### ACTIVITY
Return the line that contains "Tutor: No, it is predicted to be strongly" plus every line after it to the end of the entries below, exactly as given, and stop there.

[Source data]
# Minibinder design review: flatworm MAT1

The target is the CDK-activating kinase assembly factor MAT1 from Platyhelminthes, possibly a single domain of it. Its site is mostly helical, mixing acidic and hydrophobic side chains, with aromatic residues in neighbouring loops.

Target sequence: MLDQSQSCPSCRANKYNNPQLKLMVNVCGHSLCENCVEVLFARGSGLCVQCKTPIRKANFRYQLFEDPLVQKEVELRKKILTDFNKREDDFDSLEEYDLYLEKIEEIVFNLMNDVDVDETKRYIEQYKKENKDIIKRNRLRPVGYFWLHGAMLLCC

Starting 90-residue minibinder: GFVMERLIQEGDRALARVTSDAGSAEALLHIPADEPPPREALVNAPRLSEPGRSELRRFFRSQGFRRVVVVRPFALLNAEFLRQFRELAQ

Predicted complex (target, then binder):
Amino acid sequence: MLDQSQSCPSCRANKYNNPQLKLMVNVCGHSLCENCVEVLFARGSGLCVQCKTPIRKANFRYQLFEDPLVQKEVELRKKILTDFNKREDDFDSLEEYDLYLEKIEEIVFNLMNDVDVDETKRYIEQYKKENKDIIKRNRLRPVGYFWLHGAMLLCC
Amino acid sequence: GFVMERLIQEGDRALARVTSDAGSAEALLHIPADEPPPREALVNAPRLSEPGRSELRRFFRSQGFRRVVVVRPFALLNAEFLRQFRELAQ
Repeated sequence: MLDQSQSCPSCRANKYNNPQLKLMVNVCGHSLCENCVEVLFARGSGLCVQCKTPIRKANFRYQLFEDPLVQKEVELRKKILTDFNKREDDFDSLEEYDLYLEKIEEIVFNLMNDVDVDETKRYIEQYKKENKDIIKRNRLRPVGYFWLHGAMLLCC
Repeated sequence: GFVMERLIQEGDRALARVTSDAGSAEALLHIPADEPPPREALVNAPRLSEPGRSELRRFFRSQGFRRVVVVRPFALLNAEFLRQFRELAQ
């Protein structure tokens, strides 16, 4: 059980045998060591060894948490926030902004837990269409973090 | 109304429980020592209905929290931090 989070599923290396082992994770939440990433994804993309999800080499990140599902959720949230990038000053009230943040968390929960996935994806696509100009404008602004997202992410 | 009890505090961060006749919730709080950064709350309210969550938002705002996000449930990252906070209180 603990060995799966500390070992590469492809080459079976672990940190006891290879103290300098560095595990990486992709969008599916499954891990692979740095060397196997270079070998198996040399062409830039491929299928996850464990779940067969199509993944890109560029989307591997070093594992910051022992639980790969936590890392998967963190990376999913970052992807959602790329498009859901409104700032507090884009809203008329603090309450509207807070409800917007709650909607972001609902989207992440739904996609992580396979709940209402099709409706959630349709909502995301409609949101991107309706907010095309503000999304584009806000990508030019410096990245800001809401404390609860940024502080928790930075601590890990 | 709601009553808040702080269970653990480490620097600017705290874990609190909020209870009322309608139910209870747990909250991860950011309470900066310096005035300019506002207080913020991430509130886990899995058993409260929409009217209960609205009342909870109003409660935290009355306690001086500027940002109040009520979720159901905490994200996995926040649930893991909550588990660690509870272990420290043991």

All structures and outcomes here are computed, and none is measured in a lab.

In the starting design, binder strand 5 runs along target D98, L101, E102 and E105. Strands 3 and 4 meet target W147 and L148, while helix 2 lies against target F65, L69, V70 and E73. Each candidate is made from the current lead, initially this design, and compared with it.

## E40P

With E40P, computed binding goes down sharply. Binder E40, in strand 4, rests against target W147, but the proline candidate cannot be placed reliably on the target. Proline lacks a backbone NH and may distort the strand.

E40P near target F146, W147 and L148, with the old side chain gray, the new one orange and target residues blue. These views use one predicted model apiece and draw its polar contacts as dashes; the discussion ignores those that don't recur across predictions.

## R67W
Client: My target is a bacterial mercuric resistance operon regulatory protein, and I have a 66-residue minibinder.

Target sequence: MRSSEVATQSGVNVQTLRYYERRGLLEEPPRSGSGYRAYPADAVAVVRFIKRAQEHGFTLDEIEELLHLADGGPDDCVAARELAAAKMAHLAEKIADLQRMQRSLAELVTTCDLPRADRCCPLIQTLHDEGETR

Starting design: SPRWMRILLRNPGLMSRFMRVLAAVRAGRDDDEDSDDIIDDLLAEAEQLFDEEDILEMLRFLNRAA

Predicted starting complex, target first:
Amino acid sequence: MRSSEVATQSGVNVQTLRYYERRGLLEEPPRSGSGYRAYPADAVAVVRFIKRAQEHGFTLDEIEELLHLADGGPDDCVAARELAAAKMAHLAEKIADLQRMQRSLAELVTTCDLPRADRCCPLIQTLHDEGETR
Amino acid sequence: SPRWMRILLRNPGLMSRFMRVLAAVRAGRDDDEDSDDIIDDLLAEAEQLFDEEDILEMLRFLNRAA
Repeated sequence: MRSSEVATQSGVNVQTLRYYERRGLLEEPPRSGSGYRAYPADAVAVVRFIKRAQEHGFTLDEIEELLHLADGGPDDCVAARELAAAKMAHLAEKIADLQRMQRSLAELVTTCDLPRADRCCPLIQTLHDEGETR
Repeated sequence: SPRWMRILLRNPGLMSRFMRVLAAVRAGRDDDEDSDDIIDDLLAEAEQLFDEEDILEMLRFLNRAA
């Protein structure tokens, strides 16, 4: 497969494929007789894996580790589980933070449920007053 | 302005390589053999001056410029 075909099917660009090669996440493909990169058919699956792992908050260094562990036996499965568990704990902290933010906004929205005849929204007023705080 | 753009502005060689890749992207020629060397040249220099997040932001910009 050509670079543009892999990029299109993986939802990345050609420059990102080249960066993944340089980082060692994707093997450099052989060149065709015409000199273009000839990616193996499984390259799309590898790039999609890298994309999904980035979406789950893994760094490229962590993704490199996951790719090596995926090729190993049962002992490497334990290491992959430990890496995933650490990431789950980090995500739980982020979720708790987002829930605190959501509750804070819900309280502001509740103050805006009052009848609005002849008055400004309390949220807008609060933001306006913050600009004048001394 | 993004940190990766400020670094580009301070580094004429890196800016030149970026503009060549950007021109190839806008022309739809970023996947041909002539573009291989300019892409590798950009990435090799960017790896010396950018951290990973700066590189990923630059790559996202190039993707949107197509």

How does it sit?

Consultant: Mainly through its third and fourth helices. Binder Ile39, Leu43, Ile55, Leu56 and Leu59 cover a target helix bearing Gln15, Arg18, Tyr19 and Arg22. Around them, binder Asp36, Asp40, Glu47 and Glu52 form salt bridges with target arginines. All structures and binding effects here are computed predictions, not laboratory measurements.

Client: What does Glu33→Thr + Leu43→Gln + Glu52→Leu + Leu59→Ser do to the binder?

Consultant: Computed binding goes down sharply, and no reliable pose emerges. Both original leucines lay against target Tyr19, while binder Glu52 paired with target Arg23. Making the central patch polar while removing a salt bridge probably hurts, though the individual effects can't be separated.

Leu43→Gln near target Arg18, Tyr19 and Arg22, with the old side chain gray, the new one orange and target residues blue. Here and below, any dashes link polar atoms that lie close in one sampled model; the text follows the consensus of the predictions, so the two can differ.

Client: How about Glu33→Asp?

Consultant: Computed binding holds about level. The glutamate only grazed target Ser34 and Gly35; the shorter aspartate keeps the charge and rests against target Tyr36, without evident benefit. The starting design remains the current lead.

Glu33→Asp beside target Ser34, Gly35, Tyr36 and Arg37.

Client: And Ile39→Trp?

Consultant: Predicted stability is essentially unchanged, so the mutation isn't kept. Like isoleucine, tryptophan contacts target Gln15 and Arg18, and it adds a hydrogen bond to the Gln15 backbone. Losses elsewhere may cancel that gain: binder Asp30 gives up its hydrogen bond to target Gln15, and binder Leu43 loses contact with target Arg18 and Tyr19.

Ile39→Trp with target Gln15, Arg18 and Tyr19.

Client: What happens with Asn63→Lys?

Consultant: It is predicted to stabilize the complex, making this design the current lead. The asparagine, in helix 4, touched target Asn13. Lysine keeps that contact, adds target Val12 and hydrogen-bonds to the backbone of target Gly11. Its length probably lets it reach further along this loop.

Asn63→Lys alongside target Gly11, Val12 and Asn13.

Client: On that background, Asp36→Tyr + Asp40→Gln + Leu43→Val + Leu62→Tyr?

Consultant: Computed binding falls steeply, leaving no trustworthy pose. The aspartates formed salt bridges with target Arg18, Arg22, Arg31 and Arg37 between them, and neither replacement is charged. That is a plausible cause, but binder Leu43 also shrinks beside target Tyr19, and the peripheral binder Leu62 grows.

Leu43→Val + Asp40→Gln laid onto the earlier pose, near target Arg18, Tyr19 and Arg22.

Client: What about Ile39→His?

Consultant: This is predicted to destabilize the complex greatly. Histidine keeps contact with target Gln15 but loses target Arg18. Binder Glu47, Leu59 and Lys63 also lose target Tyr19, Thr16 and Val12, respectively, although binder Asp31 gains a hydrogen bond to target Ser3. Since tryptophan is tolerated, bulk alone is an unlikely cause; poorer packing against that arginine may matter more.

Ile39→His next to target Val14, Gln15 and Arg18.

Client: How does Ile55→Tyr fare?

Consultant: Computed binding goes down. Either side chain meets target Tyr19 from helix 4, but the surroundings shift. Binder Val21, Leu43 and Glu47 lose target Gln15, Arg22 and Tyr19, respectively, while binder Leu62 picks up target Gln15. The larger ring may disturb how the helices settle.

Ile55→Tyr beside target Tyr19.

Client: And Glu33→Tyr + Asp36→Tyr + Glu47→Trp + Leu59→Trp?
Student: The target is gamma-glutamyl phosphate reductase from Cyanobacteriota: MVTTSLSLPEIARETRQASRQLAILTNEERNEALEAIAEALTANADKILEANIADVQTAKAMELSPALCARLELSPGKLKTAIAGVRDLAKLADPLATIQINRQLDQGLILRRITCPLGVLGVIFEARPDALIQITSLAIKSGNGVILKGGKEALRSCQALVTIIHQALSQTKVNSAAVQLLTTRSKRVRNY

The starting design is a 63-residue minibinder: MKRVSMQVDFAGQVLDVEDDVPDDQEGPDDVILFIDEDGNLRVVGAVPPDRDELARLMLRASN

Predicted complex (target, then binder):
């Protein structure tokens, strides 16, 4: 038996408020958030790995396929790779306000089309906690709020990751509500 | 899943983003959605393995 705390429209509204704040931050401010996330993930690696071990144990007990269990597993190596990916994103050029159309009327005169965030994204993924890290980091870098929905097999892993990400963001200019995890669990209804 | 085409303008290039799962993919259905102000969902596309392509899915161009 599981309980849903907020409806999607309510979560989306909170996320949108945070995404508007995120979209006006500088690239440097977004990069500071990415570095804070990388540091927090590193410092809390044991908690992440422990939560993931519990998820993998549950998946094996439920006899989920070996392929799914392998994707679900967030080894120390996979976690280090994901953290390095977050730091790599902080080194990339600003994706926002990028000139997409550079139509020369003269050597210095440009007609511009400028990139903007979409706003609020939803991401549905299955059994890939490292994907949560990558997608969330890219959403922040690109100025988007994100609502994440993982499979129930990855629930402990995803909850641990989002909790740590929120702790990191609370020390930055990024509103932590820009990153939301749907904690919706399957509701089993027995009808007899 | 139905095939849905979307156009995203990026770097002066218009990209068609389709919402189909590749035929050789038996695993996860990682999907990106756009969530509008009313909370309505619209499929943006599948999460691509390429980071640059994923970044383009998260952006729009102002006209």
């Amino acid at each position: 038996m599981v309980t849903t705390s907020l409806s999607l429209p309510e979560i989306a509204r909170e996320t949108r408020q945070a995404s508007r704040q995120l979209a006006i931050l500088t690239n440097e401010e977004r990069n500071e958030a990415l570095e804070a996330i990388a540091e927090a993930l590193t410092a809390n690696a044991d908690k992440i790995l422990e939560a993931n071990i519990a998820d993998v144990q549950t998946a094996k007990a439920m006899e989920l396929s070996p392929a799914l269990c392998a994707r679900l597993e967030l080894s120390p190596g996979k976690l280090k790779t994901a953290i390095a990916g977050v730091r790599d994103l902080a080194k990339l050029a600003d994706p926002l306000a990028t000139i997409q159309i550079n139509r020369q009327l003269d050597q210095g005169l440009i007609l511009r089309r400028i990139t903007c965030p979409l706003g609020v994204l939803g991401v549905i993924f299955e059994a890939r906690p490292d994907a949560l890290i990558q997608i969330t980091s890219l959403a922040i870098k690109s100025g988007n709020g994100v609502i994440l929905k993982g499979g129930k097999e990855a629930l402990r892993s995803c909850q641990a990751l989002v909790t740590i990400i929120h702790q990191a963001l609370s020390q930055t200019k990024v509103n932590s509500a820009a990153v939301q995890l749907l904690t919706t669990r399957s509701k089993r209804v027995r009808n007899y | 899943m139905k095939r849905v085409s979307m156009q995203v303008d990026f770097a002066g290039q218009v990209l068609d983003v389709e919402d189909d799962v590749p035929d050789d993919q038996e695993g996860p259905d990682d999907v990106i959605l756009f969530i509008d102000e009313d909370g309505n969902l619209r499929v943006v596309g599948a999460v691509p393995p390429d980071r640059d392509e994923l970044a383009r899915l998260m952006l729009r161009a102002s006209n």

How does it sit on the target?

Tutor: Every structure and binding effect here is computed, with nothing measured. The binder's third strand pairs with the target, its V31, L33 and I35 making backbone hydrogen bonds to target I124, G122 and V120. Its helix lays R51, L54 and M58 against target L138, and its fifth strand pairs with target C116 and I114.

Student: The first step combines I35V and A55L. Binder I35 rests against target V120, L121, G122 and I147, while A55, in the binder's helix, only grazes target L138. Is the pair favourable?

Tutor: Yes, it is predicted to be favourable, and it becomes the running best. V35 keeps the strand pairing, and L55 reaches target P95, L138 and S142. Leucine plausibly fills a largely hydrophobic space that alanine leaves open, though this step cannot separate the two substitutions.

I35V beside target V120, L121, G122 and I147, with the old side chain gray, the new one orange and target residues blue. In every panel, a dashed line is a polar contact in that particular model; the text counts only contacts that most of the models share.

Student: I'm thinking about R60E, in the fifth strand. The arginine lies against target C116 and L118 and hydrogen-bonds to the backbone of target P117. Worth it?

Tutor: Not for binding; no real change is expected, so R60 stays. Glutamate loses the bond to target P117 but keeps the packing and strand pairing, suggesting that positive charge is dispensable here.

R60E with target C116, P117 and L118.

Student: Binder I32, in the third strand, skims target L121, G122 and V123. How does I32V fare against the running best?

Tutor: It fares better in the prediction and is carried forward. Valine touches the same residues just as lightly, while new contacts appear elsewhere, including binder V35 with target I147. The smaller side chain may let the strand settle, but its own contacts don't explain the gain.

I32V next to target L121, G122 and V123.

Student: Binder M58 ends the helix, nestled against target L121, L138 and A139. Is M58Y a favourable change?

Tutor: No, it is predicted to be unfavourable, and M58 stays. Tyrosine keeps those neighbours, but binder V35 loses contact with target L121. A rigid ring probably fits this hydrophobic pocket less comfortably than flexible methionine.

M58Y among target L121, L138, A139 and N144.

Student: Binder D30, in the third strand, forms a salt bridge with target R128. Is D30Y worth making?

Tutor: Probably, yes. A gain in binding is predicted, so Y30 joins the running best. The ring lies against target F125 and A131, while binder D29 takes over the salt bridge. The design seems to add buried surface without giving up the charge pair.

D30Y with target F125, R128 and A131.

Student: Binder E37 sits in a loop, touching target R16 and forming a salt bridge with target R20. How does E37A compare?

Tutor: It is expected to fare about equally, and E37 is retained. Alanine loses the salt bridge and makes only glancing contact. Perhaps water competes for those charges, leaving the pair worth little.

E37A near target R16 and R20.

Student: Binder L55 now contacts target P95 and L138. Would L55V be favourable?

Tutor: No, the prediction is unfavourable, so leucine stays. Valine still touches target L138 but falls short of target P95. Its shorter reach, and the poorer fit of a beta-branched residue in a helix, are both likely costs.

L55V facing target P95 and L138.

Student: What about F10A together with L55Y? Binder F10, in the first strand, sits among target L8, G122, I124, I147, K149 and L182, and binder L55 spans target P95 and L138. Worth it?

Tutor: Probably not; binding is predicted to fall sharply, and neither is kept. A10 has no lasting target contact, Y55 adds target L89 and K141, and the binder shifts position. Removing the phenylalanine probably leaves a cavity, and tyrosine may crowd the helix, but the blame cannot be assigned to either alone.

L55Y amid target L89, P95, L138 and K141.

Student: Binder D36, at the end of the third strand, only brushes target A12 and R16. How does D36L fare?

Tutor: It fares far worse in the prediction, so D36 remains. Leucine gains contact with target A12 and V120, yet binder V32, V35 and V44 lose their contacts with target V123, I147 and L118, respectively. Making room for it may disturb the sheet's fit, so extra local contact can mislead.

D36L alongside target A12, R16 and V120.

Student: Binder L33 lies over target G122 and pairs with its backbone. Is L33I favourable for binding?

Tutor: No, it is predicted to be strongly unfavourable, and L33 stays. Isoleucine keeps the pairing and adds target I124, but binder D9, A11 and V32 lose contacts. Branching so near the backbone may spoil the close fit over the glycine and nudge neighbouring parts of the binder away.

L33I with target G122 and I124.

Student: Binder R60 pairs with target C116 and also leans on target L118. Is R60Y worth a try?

### RESPONSE TO THE EXERCISE
Tutor: No, it is predicted to be strongly unfavourable, and L33 stays. Isoleucine keeps the pairing and adds target I124, but binder D9, A11 and V32 lose contacts. Branching so near the backbone may spoil the close fit over the glycine and nudge neighbouring parts of the binder away.

L33I with target G122 and I124.

Student: Binder R60 pairs with target C116 and also leans on target L118. Is R60Y worth a try?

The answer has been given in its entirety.